In collaboration with Genetech, the international team of researchers published the results in the article, “Transancestral mapping and genetic load in systemic lupus erythematosus,” which appeared in the journal Nature Communications this month.
Researchers looked at the genomes of 27,574 people in three ethnic categories: European, African American, and Hispanic Amerindian ancestry. They used a Genentech technology called the Immunochip, a system to identify the sequence of DNA regions that code for proteins of the immune system and can identify genetic markers (gene mutations and other kinds of genetic variations) associated with auto-immune diseases.
This is one of the largest studies of its kind to look at predisposing markers for systemic lupus erythematosus in African American and Hispanic Amerindian populations, where the chronic inflammatory disease is two to three times more common in women than it is in the European ancestry population.
In the African American group, researchers analyzed DNA from 2,970 cases of systemic lupus erythematosus and 2,452 controls. The study also included DNA from 6,748 cases of the autoimmune disease and 11,516 controls in the European ancestry group, and 1,872 cases of the disease and 2,016 controls in the Hispanic Amerindian group.
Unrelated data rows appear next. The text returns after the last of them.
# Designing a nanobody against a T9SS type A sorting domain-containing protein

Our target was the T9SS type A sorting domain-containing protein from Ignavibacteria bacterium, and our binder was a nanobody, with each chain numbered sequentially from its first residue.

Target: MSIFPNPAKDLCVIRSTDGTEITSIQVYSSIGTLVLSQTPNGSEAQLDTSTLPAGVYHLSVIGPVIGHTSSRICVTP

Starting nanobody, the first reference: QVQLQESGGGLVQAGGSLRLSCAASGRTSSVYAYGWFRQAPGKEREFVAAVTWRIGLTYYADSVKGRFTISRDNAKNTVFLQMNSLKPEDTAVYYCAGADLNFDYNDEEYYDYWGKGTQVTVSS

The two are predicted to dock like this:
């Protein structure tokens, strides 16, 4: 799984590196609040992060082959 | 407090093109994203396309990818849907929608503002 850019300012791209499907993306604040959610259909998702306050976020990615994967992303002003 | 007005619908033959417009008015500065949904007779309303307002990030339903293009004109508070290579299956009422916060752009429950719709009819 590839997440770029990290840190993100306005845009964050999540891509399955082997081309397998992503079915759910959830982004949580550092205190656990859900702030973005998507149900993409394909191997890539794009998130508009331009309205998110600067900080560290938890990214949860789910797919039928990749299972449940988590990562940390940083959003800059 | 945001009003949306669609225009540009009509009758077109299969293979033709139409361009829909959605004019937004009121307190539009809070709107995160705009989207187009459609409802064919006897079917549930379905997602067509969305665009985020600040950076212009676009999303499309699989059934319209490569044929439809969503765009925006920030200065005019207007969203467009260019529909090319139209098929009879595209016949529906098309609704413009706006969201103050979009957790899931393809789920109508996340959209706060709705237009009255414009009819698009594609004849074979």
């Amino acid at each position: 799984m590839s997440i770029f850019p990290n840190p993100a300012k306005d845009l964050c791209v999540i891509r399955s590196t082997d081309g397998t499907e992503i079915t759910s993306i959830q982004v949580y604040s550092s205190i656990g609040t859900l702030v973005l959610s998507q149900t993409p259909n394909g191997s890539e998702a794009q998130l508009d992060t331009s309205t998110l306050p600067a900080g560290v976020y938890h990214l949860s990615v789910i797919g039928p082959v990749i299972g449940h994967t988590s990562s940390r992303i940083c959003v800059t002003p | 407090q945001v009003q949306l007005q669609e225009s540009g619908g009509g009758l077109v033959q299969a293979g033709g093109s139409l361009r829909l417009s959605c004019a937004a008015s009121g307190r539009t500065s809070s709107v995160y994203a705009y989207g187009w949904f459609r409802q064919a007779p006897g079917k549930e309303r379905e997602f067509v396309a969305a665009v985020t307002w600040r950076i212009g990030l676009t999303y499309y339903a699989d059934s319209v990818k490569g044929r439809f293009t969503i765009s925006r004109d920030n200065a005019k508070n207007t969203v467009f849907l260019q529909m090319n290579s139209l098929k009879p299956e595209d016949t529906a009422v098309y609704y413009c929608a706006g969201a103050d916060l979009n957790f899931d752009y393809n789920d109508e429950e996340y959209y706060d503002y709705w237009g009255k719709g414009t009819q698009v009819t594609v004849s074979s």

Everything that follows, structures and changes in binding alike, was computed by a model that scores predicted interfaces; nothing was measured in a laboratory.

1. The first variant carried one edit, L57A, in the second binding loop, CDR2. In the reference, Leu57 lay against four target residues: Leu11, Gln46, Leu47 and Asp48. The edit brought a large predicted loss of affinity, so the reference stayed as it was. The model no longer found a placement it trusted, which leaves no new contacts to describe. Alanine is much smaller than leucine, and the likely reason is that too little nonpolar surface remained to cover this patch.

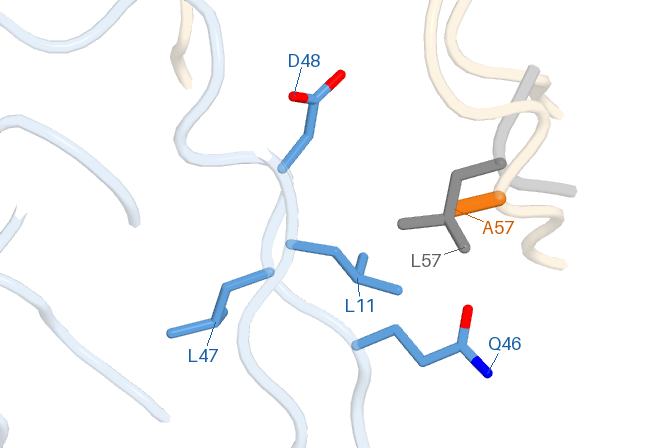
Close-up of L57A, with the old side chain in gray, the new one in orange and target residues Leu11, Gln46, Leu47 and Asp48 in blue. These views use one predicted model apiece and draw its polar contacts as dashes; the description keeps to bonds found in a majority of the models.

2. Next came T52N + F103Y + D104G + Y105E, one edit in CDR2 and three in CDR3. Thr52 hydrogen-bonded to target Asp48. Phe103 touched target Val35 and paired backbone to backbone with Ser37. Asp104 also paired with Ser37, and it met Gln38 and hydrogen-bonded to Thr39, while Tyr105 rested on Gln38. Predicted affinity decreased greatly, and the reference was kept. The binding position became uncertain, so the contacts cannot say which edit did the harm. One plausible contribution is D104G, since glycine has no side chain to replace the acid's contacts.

The results came up with 58 genetic markers that contribute to the heritability of systemic lupus erythematosus, 24 of which were previously unidentified. Among the genetic markers, nine were specifically related to causing the disease in the African American population, while 16 others were associated with it specifically in the Hispanic Amerindian population.
Some of the markers were associated with systemic lupus erythematosus (SLE) in all of the ethnicities studied, and also with other autoimmune diseases.
“SLE has a strong genetic contribution to risk with ancestry-dependent and ancestry-independent contributions. SLE risk has shared and independent genetic contributions relative to other autoimmune diseases,” the researchers noted.
“Comparing results across the three ancestries identifies both ancestry-dependent and ancestry-independent contributions to SLE risk. Our results are consistent with the unique and complex histories of the populations sampled, and collectively help clarify the genetic architecture and ethnic disparities in SLE,” the study concluded.